Hello, as per the Terms of Service the license is non-transferable, meaning that you cannot use the Unity Pro license from your employer for personal projects.
For switching to a personal license on the same machine, you’d have to:
Hi, thank you for the clarification and the detailed workaround! Would have been nice to be able switch accounts per project, but I read on other thread that that’s already “on the radar” ( Multiple Unity logins ). Will look into the command line interface, thanks!
The words return in Step #1, and activate in Step #4 are worrisome!
If I return my employer’s license at the end of every work day, so that I can activate my personal license to work on personal projects, does my employer get notified that I have done so?
Is there any risk that my employer’s software management guru might say “Oh, this guy just returned his Unity license! He clearly doesn’t need it any more. I’ll immediately assign that license to the next person on our list waiting for a Unity license,” or anything like that?
Another problematic scenario:"This guy just activated his corporately owned Unity license at 1:00 PM, andreturnedit, but it’s only 2:00 PM! He must be slacking on the job and working on his own projects on company time!"

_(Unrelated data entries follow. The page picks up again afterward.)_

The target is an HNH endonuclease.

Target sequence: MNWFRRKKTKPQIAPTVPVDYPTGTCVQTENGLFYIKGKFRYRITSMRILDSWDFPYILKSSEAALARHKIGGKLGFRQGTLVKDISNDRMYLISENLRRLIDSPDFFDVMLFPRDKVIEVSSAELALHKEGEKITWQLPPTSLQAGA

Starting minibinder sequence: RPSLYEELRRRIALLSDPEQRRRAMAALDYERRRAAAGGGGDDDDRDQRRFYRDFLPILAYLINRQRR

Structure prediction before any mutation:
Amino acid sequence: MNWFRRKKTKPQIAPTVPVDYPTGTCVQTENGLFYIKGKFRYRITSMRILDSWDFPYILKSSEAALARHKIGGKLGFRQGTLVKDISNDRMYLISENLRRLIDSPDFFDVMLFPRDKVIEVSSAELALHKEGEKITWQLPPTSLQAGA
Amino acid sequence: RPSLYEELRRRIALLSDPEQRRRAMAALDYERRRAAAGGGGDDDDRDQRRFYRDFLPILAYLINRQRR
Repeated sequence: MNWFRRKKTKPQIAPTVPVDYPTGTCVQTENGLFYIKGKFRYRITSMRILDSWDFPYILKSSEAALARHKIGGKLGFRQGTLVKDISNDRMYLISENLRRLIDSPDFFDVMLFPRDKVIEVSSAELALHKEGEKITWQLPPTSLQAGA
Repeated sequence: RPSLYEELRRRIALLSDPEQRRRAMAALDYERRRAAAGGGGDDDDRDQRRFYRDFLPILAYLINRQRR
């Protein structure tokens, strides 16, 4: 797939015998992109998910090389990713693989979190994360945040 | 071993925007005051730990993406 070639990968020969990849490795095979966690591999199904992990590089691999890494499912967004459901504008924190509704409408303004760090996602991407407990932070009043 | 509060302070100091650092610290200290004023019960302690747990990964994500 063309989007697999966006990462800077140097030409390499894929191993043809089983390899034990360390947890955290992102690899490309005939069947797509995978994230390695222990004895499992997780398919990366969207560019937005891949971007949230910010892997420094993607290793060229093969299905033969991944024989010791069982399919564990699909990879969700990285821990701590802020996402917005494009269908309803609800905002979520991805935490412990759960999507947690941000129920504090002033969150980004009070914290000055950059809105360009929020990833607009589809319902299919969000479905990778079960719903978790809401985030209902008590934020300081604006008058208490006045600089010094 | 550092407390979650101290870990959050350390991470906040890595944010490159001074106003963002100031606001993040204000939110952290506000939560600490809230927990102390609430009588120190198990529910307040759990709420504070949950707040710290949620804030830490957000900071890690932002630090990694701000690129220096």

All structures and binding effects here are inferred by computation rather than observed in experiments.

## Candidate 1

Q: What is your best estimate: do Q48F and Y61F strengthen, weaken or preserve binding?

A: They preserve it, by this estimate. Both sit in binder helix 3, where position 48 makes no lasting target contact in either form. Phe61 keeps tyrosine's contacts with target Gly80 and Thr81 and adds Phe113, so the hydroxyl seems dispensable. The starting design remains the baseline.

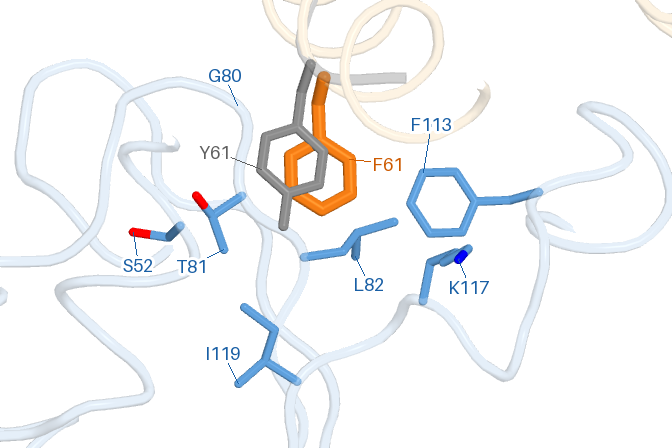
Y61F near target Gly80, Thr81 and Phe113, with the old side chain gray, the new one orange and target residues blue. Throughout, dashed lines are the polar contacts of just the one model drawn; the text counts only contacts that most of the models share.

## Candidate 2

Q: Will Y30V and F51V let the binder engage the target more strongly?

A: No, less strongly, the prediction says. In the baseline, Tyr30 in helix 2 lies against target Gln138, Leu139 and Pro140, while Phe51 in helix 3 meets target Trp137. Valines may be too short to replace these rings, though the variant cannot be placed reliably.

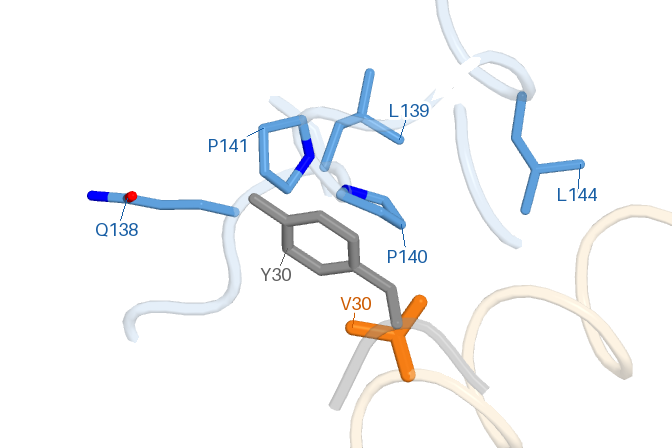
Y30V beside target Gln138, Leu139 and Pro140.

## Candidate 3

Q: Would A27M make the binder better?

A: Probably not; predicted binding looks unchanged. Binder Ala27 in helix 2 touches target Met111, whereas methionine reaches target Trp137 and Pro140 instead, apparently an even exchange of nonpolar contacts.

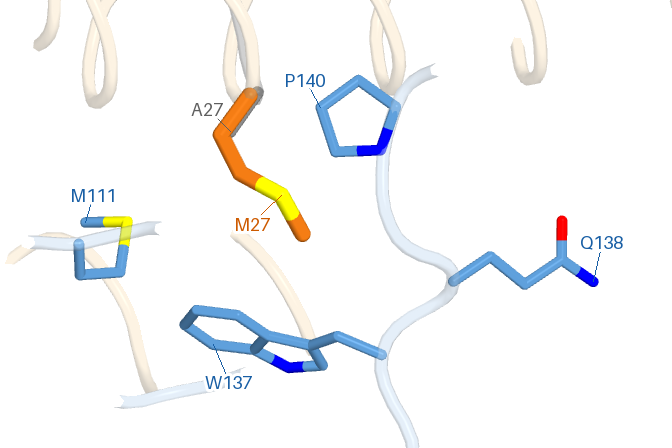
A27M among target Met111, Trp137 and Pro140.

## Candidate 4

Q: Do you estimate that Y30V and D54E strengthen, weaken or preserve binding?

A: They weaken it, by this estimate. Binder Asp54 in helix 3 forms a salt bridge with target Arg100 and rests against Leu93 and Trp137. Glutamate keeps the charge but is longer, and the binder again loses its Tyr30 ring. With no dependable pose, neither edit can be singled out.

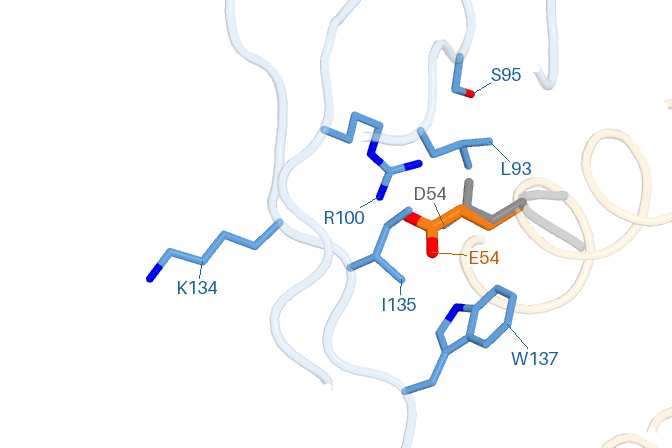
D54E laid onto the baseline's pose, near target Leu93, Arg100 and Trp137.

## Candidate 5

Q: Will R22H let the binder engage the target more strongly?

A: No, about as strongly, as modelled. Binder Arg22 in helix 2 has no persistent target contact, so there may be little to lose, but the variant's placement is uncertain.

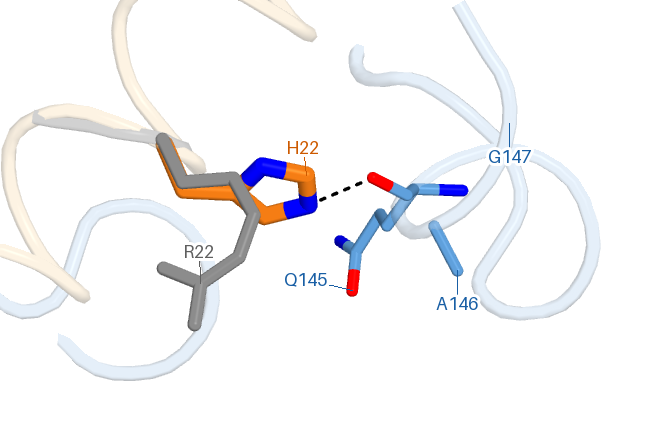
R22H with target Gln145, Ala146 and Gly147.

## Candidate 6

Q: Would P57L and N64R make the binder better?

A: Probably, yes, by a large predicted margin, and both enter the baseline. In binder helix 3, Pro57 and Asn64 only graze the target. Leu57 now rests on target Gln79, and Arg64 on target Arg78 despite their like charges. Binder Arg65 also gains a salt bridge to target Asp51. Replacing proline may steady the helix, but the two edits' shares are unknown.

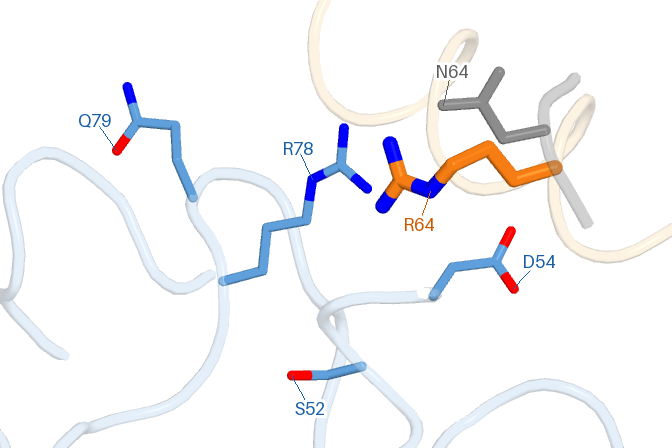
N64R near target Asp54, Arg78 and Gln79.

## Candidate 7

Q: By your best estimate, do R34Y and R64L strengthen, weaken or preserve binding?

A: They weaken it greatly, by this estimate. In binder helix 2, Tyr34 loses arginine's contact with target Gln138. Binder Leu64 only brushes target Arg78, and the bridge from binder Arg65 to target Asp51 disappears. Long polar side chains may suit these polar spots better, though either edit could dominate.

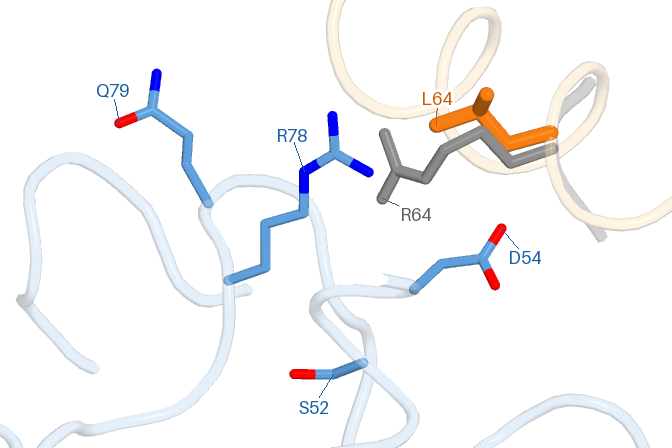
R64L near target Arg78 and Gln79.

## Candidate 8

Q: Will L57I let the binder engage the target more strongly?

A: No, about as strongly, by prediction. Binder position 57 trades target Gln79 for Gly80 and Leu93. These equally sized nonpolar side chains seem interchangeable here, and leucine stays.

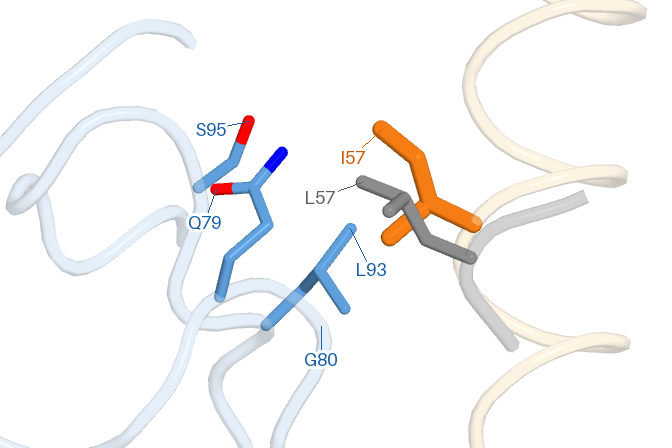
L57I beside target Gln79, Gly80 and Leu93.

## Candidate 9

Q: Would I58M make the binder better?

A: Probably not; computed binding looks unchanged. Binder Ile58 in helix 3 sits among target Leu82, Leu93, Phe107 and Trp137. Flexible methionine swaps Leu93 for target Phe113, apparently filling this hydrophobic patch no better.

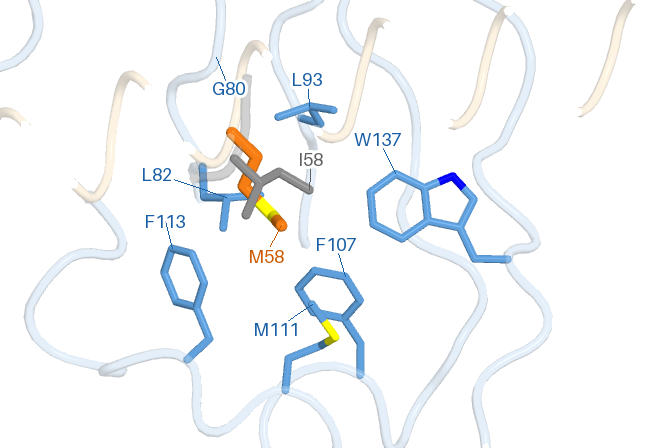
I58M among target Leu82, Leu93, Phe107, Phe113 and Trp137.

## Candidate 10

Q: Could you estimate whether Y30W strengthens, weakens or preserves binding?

One more question: Where can I formally request a feature developed into Unity / Hub where I could just get a button to easily / efficiently switch between licenses?
While not full equivalent, as long as it’s always a “1 pro license from employer and personal license for other projects”, you can pretty much get there just using the “Add command line arguments” (in the “…” menu) for a project in the hub to add -force-free and it’ll always open that project with a personal license. No returning of Pro licenses that way.
Is the computer also owned by the employer? I would never try to mix personal work on a machine which represents my other job. Not only do you have to worry about the Unity editor license, but every single asset that is bought or created has a chance of “accidentally” leaking across that gap.
I’ve known people in other software development houses to use virtual machines for each of their clients, but even that gave me misgivings.
The computer is owned by me personally. The pro license is owned by the corporation I work for, and the development is done on my personal machine.
Eventually I may need a second pro license, owned by me personally, and the ability to flip between the corporate license for the day job, and my personal pro license for semi-pro, nights-and-weekends work.
I would love to see a color-coded dropdown in the hub / unity editor interface / both that allows you to just select which license the project is being worked under, and to facilitate an easy way to keep all of the work straight.